Year after year, just 2% of usage has been from patients, and 4%
from the general public; this year the figures jumped to 6% and
5% respectively. However, this still does not exactly look like
overwhelming demand to me...
Sally
Sally Morris
Consultant, Morris Associates (Publishing Consultancy)
South House, The Street
Clapham, Worthing, West Sussex BN13 3UU, UK
Tel: +44(0)1903 871286
Fax: +44(0)8701 202806
Email: sally@morris-assocs.demon.co.uk
-----Original Message-----
From: owner-liblicense-l@lists.yale.edu
[mailto:owner-liblicense-l@lists.yale.edu] On Behalf Of Peter
Banks
Sent: 30 January 2007 01:55
To: American Scientist Open Access Forum
Subject: Re: e: PR's 'pit bull' takes on open access: excerpts
from article
in Nature Magazine
Mr. Banks has not interviewed homemakers in Houston. Instead, I
spent 20 years in patient education. I've looked at the
statistics that show 90 million Americans have limited health
literacy; considered the 40 million Hispanic patients for whom
English is often a second language; considered the fact that 47
million Americans have no health insurance and therefore no
opportunity to discuss health information with a physician.

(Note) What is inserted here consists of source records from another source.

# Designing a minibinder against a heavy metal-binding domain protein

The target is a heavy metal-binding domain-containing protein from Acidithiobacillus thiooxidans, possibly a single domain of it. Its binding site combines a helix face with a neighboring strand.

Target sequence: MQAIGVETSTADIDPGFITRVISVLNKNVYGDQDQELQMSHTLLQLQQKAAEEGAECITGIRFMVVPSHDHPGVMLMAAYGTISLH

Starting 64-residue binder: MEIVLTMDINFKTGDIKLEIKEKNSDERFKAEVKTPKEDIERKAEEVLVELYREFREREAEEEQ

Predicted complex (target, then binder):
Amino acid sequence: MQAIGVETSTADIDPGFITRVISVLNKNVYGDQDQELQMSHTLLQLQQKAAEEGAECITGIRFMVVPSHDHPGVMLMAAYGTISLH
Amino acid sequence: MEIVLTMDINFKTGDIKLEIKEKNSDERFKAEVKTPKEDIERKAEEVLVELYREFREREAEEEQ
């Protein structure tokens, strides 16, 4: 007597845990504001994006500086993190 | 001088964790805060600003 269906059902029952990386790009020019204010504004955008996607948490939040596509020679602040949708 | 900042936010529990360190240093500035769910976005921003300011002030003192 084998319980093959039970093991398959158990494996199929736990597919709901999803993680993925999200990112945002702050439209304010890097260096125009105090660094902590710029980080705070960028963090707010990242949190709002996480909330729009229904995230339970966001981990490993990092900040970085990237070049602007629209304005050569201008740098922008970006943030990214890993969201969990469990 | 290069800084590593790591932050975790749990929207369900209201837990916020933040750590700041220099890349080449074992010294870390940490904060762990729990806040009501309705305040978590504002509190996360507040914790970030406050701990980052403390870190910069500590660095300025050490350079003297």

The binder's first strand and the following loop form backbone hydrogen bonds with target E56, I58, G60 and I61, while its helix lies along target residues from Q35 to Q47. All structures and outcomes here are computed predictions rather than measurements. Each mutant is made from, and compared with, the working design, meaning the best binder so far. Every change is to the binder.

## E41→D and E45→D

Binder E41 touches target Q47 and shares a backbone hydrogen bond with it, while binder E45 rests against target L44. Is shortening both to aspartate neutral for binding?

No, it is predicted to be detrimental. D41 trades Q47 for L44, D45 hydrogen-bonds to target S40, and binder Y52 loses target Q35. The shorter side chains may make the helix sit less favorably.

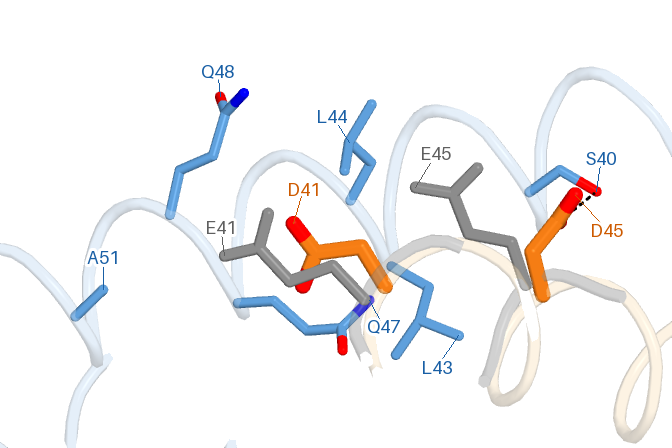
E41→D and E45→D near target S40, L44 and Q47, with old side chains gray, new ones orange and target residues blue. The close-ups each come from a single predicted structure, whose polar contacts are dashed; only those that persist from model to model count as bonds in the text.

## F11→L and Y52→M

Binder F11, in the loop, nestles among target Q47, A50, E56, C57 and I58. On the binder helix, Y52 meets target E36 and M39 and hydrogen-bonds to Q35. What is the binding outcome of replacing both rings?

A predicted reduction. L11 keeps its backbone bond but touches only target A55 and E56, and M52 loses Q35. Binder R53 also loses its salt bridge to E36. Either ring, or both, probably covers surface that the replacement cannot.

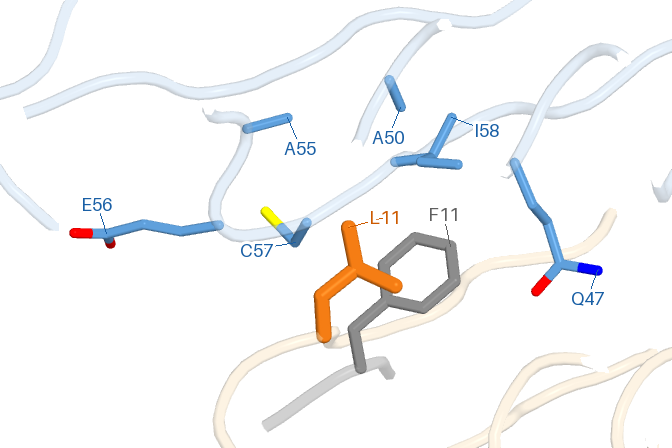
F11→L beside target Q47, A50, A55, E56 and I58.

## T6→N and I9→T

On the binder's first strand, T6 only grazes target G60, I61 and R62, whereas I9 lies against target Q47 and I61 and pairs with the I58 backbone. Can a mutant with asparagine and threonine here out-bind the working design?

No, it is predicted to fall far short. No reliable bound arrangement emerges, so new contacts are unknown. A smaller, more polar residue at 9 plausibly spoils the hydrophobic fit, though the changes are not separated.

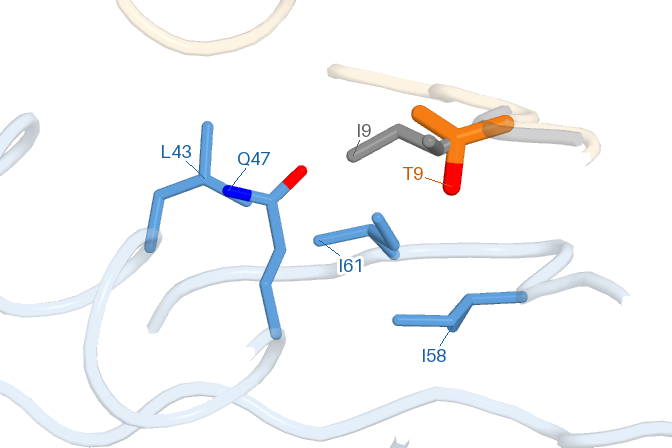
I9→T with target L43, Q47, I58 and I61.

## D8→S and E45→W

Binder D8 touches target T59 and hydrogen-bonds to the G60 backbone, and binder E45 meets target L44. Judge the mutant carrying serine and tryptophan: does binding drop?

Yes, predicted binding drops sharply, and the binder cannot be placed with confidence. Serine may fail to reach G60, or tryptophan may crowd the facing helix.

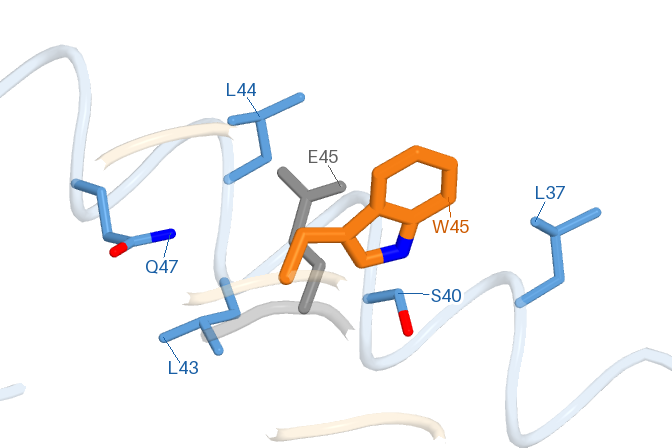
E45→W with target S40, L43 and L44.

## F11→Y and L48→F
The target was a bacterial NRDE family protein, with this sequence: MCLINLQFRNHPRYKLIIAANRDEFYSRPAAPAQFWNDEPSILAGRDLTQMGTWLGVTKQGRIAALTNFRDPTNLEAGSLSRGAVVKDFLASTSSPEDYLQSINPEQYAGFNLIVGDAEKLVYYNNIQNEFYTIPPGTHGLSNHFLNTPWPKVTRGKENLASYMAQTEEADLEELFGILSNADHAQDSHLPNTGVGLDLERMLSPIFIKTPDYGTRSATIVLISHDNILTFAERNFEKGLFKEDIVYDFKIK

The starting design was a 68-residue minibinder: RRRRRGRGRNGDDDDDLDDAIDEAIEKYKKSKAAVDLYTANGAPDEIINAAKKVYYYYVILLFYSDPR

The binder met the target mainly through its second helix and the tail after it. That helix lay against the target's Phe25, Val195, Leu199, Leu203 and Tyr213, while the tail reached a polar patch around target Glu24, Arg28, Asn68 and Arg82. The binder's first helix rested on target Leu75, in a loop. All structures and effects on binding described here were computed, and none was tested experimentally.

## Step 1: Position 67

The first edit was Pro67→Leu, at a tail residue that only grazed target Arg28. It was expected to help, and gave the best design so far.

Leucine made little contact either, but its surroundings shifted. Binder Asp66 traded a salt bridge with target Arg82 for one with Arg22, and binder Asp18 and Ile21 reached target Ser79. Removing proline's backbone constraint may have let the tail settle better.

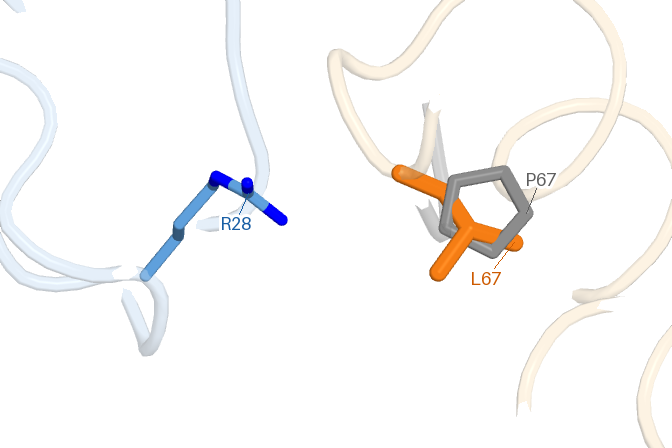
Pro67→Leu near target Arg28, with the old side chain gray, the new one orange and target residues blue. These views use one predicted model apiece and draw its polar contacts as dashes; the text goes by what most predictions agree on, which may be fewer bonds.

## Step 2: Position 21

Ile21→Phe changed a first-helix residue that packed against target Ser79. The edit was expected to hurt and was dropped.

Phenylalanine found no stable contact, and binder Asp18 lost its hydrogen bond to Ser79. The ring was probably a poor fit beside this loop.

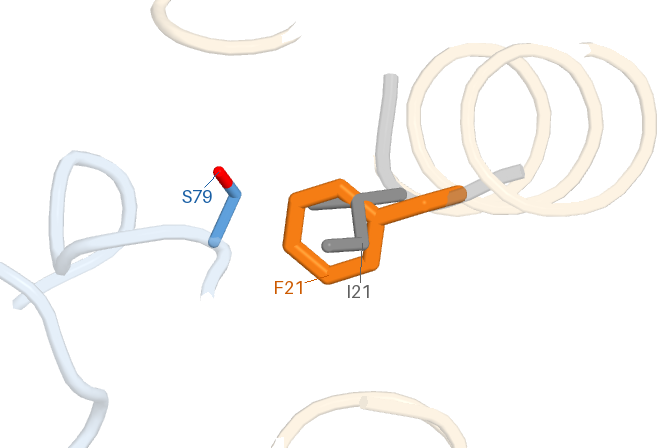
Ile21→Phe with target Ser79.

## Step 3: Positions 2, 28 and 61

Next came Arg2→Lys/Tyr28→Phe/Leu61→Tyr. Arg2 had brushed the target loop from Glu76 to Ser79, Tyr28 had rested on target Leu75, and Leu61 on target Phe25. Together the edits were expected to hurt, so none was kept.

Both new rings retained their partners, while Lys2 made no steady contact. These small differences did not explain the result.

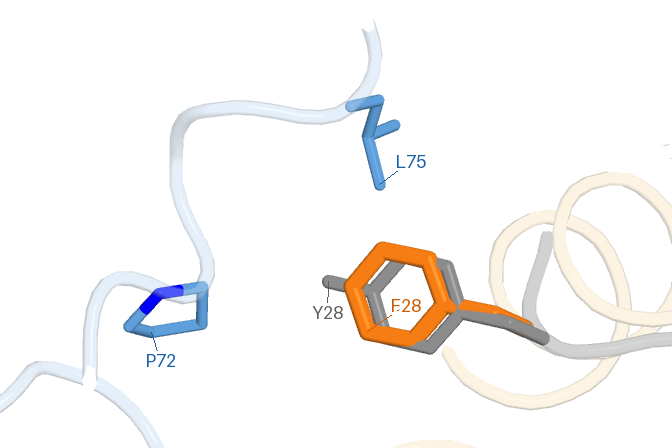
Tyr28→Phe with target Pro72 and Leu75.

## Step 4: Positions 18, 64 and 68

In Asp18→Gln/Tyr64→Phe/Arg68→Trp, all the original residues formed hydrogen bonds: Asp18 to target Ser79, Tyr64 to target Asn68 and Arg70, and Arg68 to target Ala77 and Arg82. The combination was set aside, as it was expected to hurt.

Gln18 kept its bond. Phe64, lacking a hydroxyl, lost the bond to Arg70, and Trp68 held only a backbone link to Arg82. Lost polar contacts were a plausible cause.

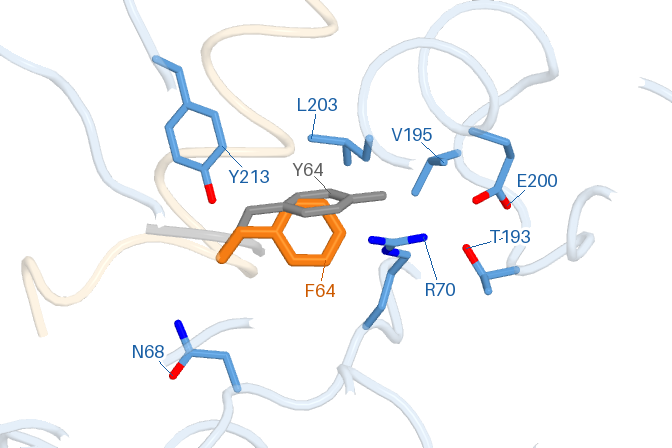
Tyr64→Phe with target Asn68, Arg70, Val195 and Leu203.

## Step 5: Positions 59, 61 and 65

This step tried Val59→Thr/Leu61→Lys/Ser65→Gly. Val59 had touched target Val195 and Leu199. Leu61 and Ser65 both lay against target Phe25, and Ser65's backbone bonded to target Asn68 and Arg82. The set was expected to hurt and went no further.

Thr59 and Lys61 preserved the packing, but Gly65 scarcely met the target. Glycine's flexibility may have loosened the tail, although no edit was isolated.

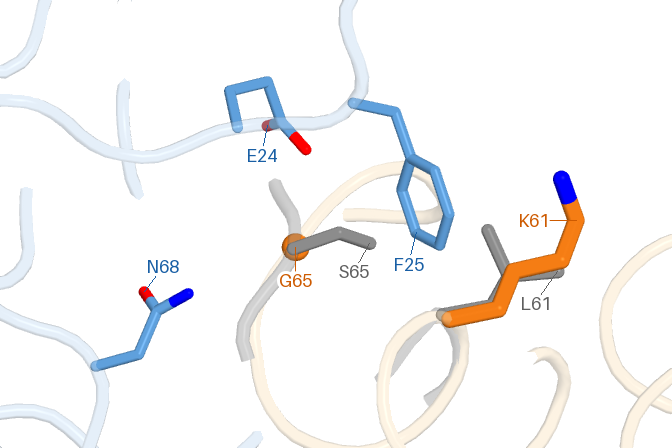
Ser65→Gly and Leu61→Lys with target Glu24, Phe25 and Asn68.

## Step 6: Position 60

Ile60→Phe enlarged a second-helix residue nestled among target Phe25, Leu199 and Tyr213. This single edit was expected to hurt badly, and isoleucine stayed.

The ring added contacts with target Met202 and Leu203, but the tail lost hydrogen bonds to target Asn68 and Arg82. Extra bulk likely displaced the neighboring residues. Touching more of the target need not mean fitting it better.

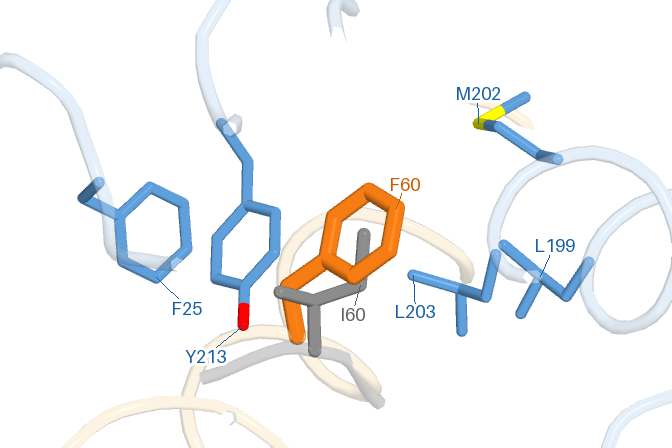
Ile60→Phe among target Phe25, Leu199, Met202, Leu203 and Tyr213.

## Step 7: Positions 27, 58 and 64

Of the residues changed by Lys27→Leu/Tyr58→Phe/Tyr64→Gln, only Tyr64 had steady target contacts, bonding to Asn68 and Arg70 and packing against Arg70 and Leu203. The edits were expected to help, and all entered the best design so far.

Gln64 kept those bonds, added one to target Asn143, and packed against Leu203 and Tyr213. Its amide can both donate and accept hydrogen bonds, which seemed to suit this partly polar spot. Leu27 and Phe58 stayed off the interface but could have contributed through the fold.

I've
created low-literacy health publications, Spanish language
publications.
I have also been a cancer patient and used the Internet. In the
search for information, NIH's MedLine Plus, the American Cancer's
Society page, and many other patient-oriented pages were
extremely useful. PubMed Central was largely useless, since I do
not happen to be a cultured cell or a rat.
At the same time, we made virtually all the content of the
journal Diabetes Care freely available (after a 3-month delay).
I/we did this not because it would help very many patients--from
usage statistics, it very clearly didn't--but not to inhibit
those few who might use the information productively.
What we didn't do is to adopt the reprehensible tactic of some OA
advocates or Sen. Cornyn and suggest that a treatment for breast
cancer or diabetes was locked behind subscriptions barriers. OA
may be a good idea on some grounds, but patient education is not
one of them.
Those who know little about patient education and empowerment
shouldn't presume to lecture others.